▸ About this exercise
Copy out all of the data below exactly, so that no word differs from the original.

▸ The records
━━━━━━━━━━━━━━━━━━━━━━━━━━━━━━
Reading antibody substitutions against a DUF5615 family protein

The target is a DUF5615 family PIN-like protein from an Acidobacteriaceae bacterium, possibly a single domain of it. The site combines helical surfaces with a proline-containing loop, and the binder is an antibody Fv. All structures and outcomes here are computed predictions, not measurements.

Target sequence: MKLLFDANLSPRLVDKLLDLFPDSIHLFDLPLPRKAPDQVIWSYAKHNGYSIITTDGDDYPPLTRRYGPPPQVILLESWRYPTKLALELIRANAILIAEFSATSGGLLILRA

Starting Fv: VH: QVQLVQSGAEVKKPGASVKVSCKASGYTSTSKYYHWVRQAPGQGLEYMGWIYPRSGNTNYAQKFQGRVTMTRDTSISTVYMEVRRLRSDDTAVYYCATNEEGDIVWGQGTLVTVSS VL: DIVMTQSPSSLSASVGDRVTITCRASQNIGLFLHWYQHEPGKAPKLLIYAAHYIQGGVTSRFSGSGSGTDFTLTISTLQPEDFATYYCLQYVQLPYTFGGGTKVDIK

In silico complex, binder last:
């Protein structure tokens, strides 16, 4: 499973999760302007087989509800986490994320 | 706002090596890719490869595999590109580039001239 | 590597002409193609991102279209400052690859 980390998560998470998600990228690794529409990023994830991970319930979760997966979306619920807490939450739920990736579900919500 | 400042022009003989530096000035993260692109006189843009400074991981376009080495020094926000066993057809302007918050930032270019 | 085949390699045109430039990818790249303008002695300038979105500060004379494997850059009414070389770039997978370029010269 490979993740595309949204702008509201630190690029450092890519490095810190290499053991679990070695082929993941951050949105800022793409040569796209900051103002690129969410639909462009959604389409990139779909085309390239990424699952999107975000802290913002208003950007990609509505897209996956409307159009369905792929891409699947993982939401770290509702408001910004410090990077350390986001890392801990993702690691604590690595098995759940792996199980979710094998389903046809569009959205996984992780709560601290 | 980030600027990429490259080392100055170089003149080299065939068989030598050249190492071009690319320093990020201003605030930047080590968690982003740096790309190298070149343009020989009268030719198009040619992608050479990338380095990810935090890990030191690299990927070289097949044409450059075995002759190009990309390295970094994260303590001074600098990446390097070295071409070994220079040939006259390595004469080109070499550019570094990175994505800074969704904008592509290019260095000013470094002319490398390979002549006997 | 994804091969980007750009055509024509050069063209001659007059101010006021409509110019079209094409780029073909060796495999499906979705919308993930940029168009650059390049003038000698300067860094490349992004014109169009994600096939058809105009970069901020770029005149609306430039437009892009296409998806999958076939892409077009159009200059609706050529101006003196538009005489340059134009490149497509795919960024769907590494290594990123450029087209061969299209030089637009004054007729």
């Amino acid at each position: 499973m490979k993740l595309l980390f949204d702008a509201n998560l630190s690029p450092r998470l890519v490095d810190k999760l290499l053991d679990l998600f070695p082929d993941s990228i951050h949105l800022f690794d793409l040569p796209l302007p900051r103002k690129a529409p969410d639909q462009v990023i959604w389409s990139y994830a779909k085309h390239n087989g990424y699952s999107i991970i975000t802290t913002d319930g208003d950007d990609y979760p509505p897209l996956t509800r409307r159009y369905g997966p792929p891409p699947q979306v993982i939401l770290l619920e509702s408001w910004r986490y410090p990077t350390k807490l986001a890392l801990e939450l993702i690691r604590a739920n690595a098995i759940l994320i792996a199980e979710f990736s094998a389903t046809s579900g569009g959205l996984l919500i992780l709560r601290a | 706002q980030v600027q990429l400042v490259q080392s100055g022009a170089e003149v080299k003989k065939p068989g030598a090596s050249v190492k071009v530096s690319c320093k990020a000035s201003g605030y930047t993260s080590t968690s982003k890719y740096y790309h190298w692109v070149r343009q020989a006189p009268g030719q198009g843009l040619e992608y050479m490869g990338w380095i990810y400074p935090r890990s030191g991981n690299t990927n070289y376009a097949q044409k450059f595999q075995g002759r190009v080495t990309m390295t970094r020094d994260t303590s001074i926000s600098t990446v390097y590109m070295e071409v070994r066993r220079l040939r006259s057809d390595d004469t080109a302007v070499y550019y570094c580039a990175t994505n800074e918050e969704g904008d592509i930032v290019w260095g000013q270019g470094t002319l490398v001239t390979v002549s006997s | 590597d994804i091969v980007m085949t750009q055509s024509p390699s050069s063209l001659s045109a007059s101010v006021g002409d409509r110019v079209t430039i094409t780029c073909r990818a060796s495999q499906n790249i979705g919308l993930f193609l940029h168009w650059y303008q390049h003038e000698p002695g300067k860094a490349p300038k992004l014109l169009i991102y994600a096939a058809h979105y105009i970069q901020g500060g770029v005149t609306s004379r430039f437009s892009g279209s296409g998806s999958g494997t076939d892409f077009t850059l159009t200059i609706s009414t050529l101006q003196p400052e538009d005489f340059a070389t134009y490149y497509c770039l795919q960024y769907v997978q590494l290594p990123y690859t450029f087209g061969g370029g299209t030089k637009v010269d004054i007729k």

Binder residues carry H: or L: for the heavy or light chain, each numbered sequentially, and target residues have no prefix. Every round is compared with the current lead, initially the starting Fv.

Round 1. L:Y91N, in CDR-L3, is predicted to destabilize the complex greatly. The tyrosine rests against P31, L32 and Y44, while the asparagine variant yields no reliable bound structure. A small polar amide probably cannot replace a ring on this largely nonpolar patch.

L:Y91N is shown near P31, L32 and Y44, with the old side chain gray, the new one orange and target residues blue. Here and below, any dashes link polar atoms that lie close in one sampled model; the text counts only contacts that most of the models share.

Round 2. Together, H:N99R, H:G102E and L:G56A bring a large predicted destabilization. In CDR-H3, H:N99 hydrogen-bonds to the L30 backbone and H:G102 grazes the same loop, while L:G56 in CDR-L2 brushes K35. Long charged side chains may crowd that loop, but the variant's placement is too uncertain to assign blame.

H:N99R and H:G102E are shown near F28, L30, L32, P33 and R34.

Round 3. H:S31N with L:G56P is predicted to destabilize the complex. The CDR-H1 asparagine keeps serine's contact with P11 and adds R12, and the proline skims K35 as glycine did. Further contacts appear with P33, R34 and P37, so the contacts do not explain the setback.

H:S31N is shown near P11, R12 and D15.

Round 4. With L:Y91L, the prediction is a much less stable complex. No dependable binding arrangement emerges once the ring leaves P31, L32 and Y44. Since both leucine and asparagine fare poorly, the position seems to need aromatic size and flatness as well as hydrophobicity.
━━━━━━━━━━━━━━━━━━━━━━━━━━━━━━
▸ Output
Reading antibody substitutions against a DUF5615 family protein

The target is a DUF5615 family PIN-like protein from an Acidobacteriaceae bacterium, possibly a single domain of it. The site combines helical surfaces with a proline-containing loop, and the binder is an antibody Fv. All structures and outcomes here are computed predictions, not measurements.

Target sequence: MKLLFDANLSPRLVDKLLDLFPDSIHLFDLPLPRKAPDQVIWSYAKHNGYSIITTDGDDYPPLTRRYGPPPQVILLESWRYPTKLALELIRANAILIAEFSATSGGLLILRA

Starting Fv: VH: QVQLVQSGAEVKKPGASVKVSCKASGYTSTSKYYHWVRQAPGQGLEYMGWIYPRSGNTNYAQKFQGRVTMTRDTSISTVYMEVRRLRSDDTAVYYCATNEEGDIVWGQGTLVTVSS VL: DIVMTQSPSSLSASVGDRVTITCRASQNIGLFLHWYQHEPGKAPKLLIYAAHYIQGGVTSRFSGSGSGTDFTLTISTLQPEDFATYYCLQYVQLPYTFGGGTKVDIK

In silico complex, binder last:
């Protein structure tokens, strides 16, 4: 499973999760302007087989509800986490994320 | 706002090596890719490869595999590109580039001239 | 590597002409193609991102279209400052690859 980390998560998470998600990228690794529409990023994830991970319930979760997966979306619920807490939450739920990736579900919500 | 400042022009003989530096000035993260692109006189843009400074991981376009080495020094926000066993057809302007918050930032270019 | 085949390699045109430039990818790249303008002695300038979105500060004379494997850059009414070389770039997978370029010269 490979993740595309949204702008509201630190690029450092890519490095810190290499053991679990070695082929993941951050949105800022793409040569796209900051103002690129969410639909462009959604389409990139779909085309390239990424699952999107975000802290913002208003950007990609509505897209996956409307159009369905792929891409699947993982939401770290509702408001910004410090990077350390986001890392801990993702690691604590690595098995759940792996199980979710094998389903046809569009959205996984992780709560601290 | 980030600027990429490259080392100055170089003149080299065939068989030598050249190492071009690319320093990020201003605030930047080590968690982003740096790309190298070149343009020989009268030719198009040619992608050479990338380095990810935090890990030191690299990927070289097949044409450059075995002759190009990309390295970094994260303590001074600098990446390097070295071409070994220079040939006259390595004469080109070499550019570094990175994505800074969704904008592509290019260095000013470094002319490398390979002549006997 | 994804091969980007750009055509024509050069063209001659007059101010006021409509110019079209094409780029073909060796495999499906979705919308993930940029168009650059390049003038000698300067860094490349992004014109169009994600096939058809105009970069901020770029005149609306430039437009892009296409998806999958076939892409077009159009200059609706050529101006003196538009005489340059134009490149497509795919960024769907590494290594990123450029087209061969299209030089637009004054007729």
């Amino acid at each position: 499973m490979k993740l595309l980390f949204d702008a509201n998560l630190s690029p450092r998470l890519v490095d810190k999760l290499l053991d679990l998600f070695p082929d993941s990228i951050h949105l800022f690794d793409l040569p796209l302007p900051r103002k690129a529409p969410d639909q462009v990023i959604w389409s990139y994830a779909k085309h390239n087989g990424y699952s999107i991970i975000t802290t913002d319930g208003d950007d990609y979760p509505p897209l996956t509800r409307r159009y369905g997966p792929p891409p699947q979306v993982i939401l770290l619920e509702s408001w910004r986490y410090p990077t350390k807490l986001a890392l801990e939450l993702i690691r604590a739920n690595a098995i759940l994320i792996a199980e979710f990736s094998a389903t046809s579900g569009g959205l996984l919500i992780l709560r601290a | 706002q980030v600027q990429l400042v490259q080392s100055g022009a170089e003149v080299k003989k065939p068989g030598a090596s050249v190492k071009v530096s690319c320093k990020a000035s201003g605030y930047t993260s080590t968690s982003k890719y740096y790309h190298w692109v070149r343009q020989a006189p009268g030719q198009g843009l040619e992608y050479m490869g990338w380095i990810y400074p935090r890990s030191g991981n690299t990927n070289y376009a097949q044409k450059f595999q075995g002759r190009v080495t990309m390295t970094r020094d994260t303590s001074i926000s600098t990446v390097y590109m070295e071409v070994r066993r220079l040939r006259s057809d390595d004469t080109a302007v070499y550019y570094c580039a990175t994505n800074e918050e969704g904008d592509i930032v290019w260095g000013q270019g470094t002319l490398v001239t390979v002549s006997s | 590597d994804i091969v980007m085949t750009q055509s024509p390699s050069s063209l001659s045109a007059s101010v006021g002409d409509r110019v079209t430039i094409t780029c073909r990818a060796s495999q499906n790249i979705g919308l993930f193609l940029h168009w650059y303008q390049h003038e000698p002695g300067k860094a490349p300038k992004l014109l169009i991102y994600a096939a058809h979105y105009i970069q901020g500060g770029v005149t609306s004379r430039f437009s892009g279209s296409g998806s999958g494997t076939d892409f077009t850059l159009t200059i609706s009414t050529l101006q003196p400052e538009d005489f340059a070389t134009y490149y497509c770039l795919q960024y769907v997978q590494l290594p990123y690859t450029f087209g061969g370029g299209t030089k637009v010269d004054i007729k």

Binder residues carry H: or L: for the heavy or light chain, each numbered sequentially, and target residues have no prefix. Every round is compared with the current lead, initially the starting Fv.

Round 1. L:Y91N, in CDR-L3, is predicted to destabilize the complex greatly. The tyrosine rests against P31, L32 and Y44, while the asparagine variant yields no reliable bound structure. A small polar amide probably cannot replace a ring on this largely nonpolar patch.

L:Y91N is shown near P31, L32 and Y44, with the old side chain gray, the new one orange and target residues blue. Here and below, any dashes link polar atoms that lie close in one sampled model; the text counts only contacts that most of the models share.

Round 2. Together, H:N99R, H:G102E and L:G56A bring a large predicted destabilization. In CDR-H3, H:N99 hydrogen-bonds to the L30 backbone and H:G102 grazes the same loop, while L:G56 in CDR-L2 brushes K35. Long charged side chains may crowd that loop, but the variant's placement is too uncertain to assign blame.

H:N99R and H:G102E are shown near F28, L30, L32, P33 and R34.

Round 3. H:S31N with L:G56P is predicted to destabilize the complex. The CDR-H1 asparagine keeps serine's contact with P11 and adds R12, and the proline skims K35 as glycine did. Further contacts appear with P33, R34 and P37, so the contacts do not explain the setback.

H:S31N is shown near P11, R12 and D15.

Round 4. With L:Y91L, the prediction is a much less stable complex. No dependable binding arrangement emerges once the ring leaves P31, L32 and Y44. Since both leucine and asparagine fare poorly, the position seems to need aromatic size and flatness as well as hydrophobicity.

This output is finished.